- **Aim of the task**: Because the pictures are not wanted, give back only the exact text of every entry below.

━━ Supplied records ━━

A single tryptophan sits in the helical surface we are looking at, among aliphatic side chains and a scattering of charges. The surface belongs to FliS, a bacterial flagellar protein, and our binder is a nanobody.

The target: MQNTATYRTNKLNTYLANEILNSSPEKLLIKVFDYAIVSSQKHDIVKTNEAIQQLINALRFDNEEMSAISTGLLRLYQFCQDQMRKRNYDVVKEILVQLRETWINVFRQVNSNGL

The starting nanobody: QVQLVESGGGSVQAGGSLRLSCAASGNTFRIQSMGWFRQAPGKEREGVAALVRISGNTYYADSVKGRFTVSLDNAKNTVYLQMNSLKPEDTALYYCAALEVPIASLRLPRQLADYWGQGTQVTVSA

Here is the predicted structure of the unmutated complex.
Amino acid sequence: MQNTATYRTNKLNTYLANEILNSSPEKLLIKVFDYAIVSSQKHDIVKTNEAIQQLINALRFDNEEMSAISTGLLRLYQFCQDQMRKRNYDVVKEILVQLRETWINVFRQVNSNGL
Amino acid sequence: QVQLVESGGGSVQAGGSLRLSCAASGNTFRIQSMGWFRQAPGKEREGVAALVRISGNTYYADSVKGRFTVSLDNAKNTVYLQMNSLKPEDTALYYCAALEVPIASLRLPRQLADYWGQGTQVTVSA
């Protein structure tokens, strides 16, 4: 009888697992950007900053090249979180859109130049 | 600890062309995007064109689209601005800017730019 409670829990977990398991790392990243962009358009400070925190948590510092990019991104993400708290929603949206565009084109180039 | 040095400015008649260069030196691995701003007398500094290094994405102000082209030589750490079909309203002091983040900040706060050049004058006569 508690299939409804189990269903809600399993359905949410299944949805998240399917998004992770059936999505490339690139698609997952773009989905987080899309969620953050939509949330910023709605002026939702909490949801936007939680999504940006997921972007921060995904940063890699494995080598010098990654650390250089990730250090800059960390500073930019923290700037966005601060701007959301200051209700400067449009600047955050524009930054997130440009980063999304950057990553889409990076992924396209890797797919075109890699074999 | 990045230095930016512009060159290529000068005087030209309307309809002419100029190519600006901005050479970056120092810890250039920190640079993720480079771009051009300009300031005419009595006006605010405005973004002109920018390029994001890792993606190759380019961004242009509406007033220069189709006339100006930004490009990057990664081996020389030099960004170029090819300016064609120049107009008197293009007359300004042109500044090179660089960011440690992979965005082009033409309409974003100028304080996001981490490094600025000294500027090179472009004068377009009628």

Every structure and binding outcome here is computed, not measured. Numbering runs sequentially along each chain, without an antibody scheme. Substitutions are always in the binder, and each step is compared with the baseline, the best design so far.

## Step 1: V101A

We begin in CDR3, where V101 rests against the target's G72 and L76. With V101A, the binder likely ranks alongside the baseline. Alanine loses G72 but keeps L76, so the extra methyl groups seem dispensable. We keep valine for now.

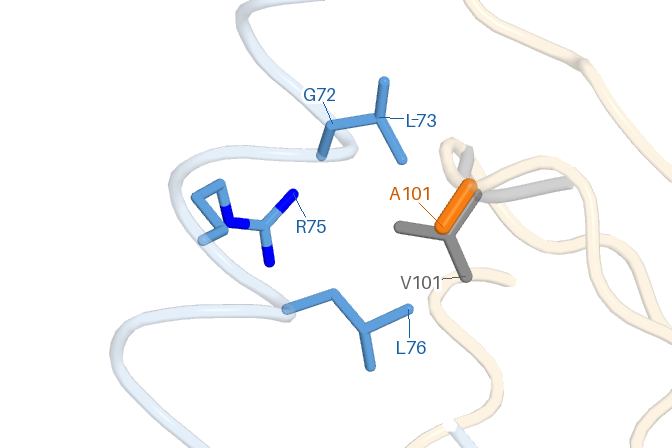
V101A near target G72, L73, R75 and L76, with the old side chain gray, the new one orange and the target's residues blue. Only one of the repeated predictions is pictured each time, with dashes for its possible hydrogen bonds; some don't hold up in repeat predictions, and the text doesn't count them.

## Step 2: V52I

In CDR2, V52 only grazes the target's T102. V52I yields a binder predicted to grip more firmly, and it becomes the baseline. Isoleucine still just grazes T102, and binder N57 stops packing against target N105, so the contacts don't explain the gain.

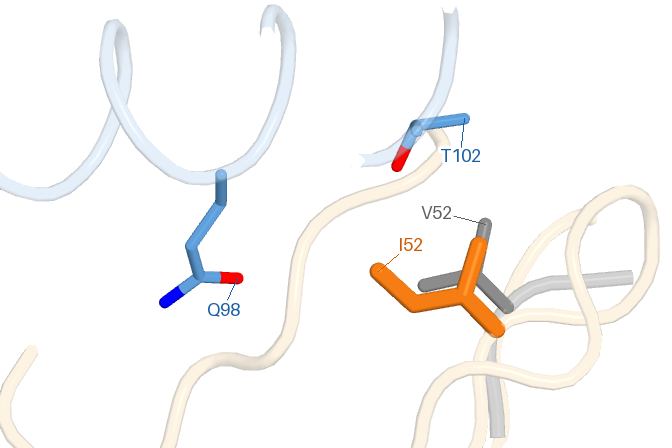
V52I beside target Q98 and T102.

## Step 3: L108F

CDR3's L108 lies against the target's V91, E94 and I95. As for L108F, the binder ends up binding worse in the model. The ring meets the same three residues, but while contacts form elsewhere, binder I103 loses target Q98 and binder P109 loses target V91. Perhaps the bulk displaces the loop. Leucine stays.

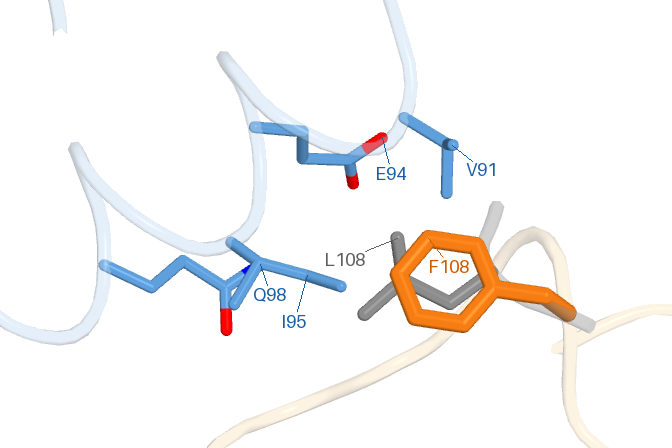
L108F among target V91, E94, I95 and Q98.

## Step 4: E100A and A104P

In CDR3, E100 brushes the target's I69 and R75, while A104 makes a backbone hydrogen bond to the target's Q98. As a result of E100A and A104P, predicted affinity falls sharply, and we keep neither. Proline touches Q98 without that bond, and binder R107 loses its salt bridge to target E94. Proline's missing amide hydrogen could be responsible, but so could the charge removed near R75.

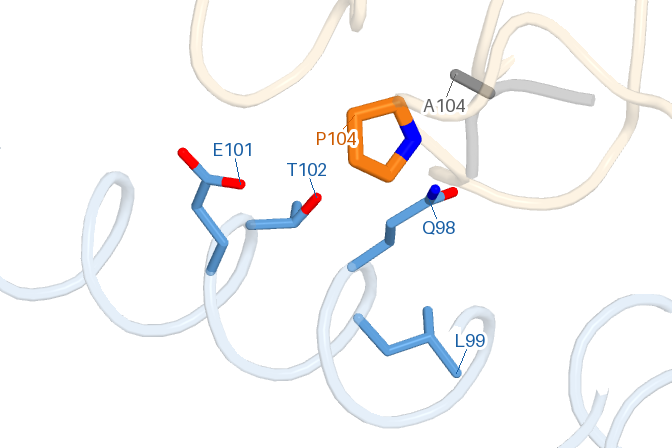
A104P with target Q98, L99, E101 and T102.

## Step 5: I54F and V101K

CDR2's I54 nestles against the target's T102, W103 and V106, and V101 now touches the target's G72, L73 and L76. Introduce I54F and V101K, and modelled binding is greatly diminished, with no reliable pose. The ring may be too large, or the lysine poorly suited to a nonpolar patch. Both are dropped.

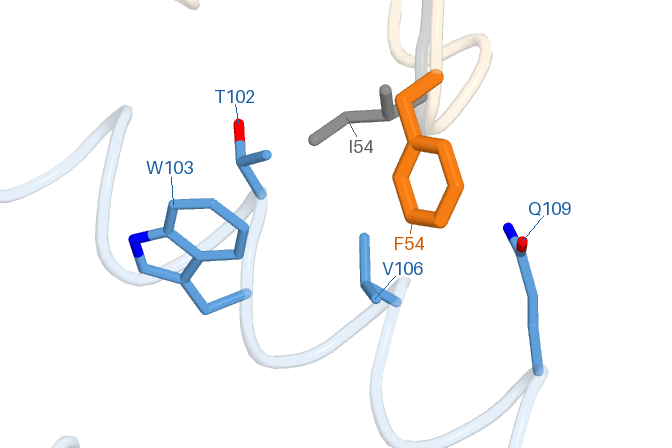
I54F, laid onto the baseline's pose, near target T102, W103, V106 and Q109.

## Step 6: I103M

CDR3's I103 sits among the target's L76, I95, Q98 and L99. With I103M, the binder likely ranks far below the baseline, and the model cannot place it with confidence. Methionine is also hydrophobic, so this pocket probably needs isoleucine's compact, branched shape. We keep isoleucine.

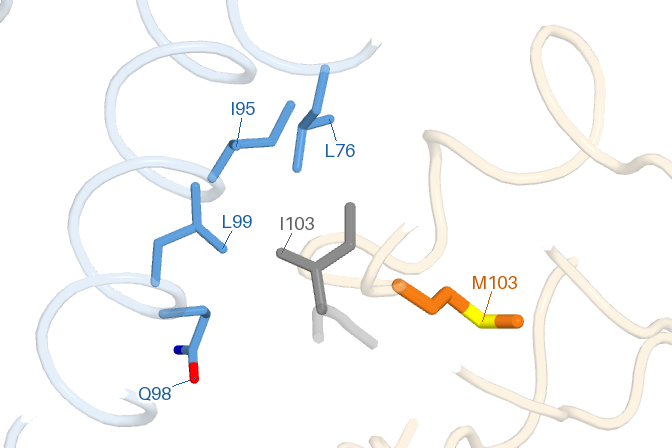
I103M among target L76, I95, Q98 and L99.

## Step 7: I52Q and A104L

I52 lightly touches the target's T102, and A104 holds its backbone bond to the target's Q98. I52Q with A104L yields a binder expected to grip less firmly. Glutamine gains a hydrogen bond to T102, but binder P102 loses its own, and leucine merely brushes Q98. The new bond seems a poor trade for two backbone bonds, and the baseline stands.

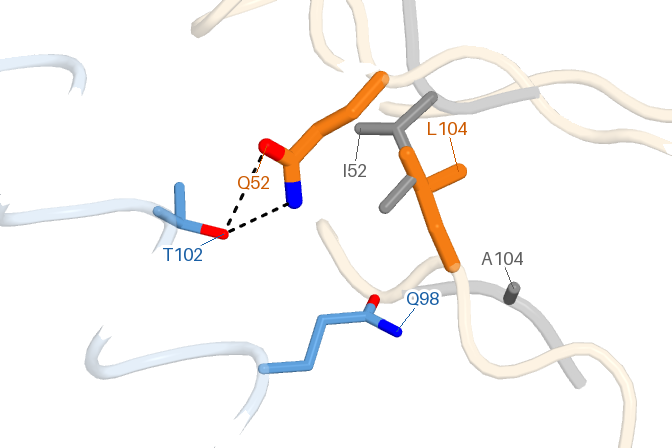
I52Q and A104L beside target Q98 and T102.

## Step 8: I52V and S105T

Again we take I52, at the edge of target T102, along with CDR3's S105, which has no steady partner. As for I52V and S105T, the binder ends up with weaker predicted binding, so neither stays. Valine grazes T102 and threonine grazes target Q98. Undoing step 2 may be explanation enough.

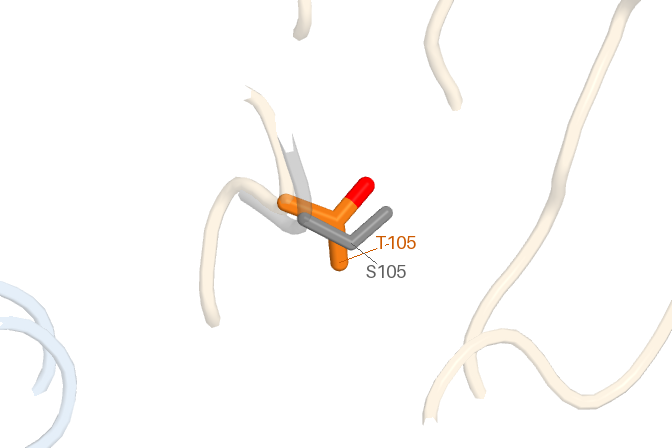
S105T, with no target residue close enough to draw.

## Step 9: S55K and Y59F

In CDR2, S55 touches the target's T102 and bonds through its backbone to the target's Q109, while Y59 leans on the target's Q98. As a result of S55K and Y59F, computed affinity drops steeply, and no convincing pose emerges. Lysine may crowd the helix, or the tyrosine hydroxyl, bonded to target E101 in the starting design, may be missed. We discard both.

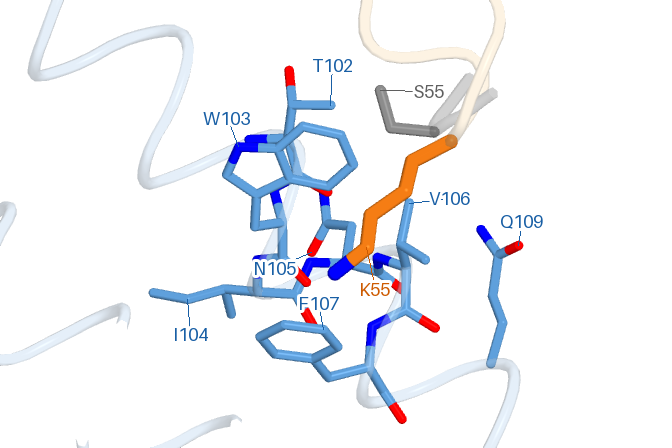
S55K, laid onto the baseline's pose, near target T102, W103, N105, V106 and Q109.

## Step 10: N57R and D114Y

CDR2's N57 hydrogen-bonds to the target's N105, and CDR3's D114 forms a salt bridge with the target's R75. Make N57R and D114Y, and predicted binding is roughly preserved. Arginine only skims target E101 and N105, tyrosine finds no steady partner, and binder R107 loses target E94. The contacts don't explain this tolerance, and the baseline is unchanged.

━━━

- **Solution to this exercise**:
A single tryptophan sits in the helical surface we are looking at, among aliphatic side chains and a scattering of charges. The surface belongs to FliS, a bacterial flagellar protein, and our binder is a nanobody.

The target: MQNTATYRTNKLNTYLANEILNSSPEKLLIKVFDYAIVSSQKHDIVKTNEAIQQLINALRFDNEEMSAISTGLLRLYQFCQDQMRKRNYDVVKEILVQLRETWINVFRQVNSNGL

The starting nanobody: QVQLVESGGGSVQAGGSLRLSCAASGNTFRIQSMGWFRQAPGKEREGVAALVRISGNTYYADSVKGRFTVSLDNAKNTVYLQMNSLKPEDTALYYCAALEVPIASLRLPRQLADYWGQGTQVTVSA

Here is the predicted structure of the unmutated complex.
Amino acid sequence: MQNTATYRTNKLNTYLANEILNSSPEKLLIKVFDYAIVSSQKHDIVKTNEAIQQLINALRFDNEEMSAISTGLLRLYQFCQDQMRKRNYDVVKEILVQLRETWINVFRQVNSNGL
Amino acid sequence: QVQLVESGGGSVQAGGSLRLSCAASGNTFRIQSMGWFRQAPGKEREGVAALVRISGNTYYADSVKGRFTVSLDNAKNTVYLQMNSLKPEDTALYYCAALEVPIASLRLPRQLADYWGQGTQVTVSA
């Protein structure tokens, strides 16, 4: 009888697992950007900053090249979180859109130049 | 600890062309995007064109689209601005800017730019 409670829990977990398991790392990243962009358009400070925190948590510092990019991104993400708290929603949206565009084109180039 | 040095400015008649260069030196691995701003007398500094290094994405102000082209030589750490079909309203002091983040900040706060050049004058006569 508690299939409804189990269903809600399993359905949410299944949805998240399917998004992770059936999505490339690139698609997952773009989905987080899309969620953050939509949330910023709605002026939702909490949801936007939680999504940006997921972007921060995904940063890699494995080598010098990654650390250089990730250090800059960390500073930019923290700037966005601060701007959301200051209700400067449009600047955050524009930054997130440009980063999304950057990553889409990076992924396209890797797919075109890699074999 | 990045230095930016512009060159290529000068005087030209309307309809002419100029190519600006901005050479970056120092810890250039920190640079993720480079771009051009300009300031005419009595006006605010405005973004002109920018390029994001890792993606190759380019961004242009509406007033220069189709006339100006930004490009990057990664081996020389030099960004170029090819300016064609120049107009008197293009007359300004042109500044090179660089960011440690992979965005082009033409309409974003100028304080996001981490490094600025000294500027090179472009004068377009009628």

Every structure and binding outcome here is computed, not measured. Numbering runs sequentially along each chain, without an antibody scheme. Substitutions are always in the binder, and each step is compared with the baseline, the best design so far.

## Step 1: V101A

We begin in CDR3, where V101 rests against the target's G72 and L76. With V101A, the binder likely ranks alongside the baseline. Alanine loses G72 but keeps L76, so the extra methyl groups seem dispensable. We keep valine for now.

V101A near target G72, L73, R75 and L76, with the old side chain gray, the new one orange and the target's residues blue. Only one of the repeated predictions is pictured each time, with dashes for its possible hydrogen bonds; some don't hold up in repeat predictions, and the text doesn't count them.

## Step 2: V52I

In CDR2, V52 only grazes the target's T102. V52I yields a binder predicted to grip more firmly, and it becomes the baseline. Isoleucine still just grazes T102, and binder N57 stops packing against target N105, so the contacts don't explain the gain.

V52I beside target Q98 and T102.

## Step 3: L108F

CDR3's L108 lies against the target's V91, E94 and I95. As for L108F, the binder ends up binding worse in the model. The ring meets the same three residues, but while contacts form elsewhere, binder I103 loses target Q98 and binder P109 loses target V91. Perhaps the bulk displaces the loop. Leucine stays.

L108F among target V91, E94, I95 and Q98.

## Step 4: E100A and A104P

In CDR3, E100 brushes the target's I69 and R75, while A104 makes a backbone hydrogen bond to the target's Q98. As a result of E100A and A104P, predicted affinity falls sharply, and we keep neither. Proline touches Q98 without that bond, and binder R107 loses its salt bridge to target E94. Proline's missing amide hydrogen could be responsible, but so could the charge removed near R75.

A104P with target Q98, L99, E101 and T102.

## Step 5: I54F and V101K

CDR2's I54 nestles against the target's T102, W103 and V106, and V101 now touches the target's G72, L73 and L76. Introduce I54F and V101K, and modelled binding is greatly diminished, with no reliable pose. The ring may be too large, or the lysine poorly suited to a nonpolar patch. Both are dropped.

I54F, laid onto the baseline's pose, near target T102, W103, V106 and Q109.

## Step 6: I103M

CDR3's I103 sits among the target's L76, I95, Q98 and L99. With I103M, the binder likely ranks far below the baseline, and the model cannot place it with confidence. Methionine is also hydrophobic, so this pocket probably needs isoleucine's compact, branched shape. We keep isoleucine.

I103M among target L76, I95, Q98 and L99.

## Step 7: I52Q and A104L

I52 lightly touches the target's T102, and A104 holds its backbone bond to the target's Q98. I52Q with A104L yields a binder expected to grip less firmly. Glutamine gains a hydrogen bond to T102, but binder P102 loses its own, and leucine merely brushes Q98. The new bond seems a poor trade for two backbone bonds, and the baseline stands.

I52Q and A104L beside target Q98 and T102.

## Step 8: I52V and S105T

Again we take I52, at the edge of target T102, along with CDR3's S105, which has no steady partner. As for I52V and S105T, the binder ends up with weaker predicted binding, so neither stays. Valine grazes T102 and threonine grazes target Q98. Undoing step 2 may be explanation enough.

S105T, with no target residue close enough to draw.

## Step 9: S55K and Y59F

In CDR2, S55 touches the target's T102 and bonds through its backbone to the target's Q109, while Y59 leans on the target's Q98. As a result of S55K and Y59F, computed affinity drops steeply, and no convincing pose emerges. Lysine may crowd the helix, or the tyrosine hydroxyl, bonded to target E101 in the starting design, may be missed. We discard both.

S55K, laid onto the baseline's pose, near target T102, W103, N105, V106 and Q109.

## Step 10: N57R and D114Y

CDR2's N57 hydrogen-bonds to the target's N105, and CDR3's D114 forms a salt bridge with the target's R75. Make N57R and D114Y, and predicted binding is roughly preserved. Arginine only skims target E101 and N105, tyrosine finds no steady partner, and binder R107 loses target E94. The contacts don't explain this tolerance, and the baseline is unchanged.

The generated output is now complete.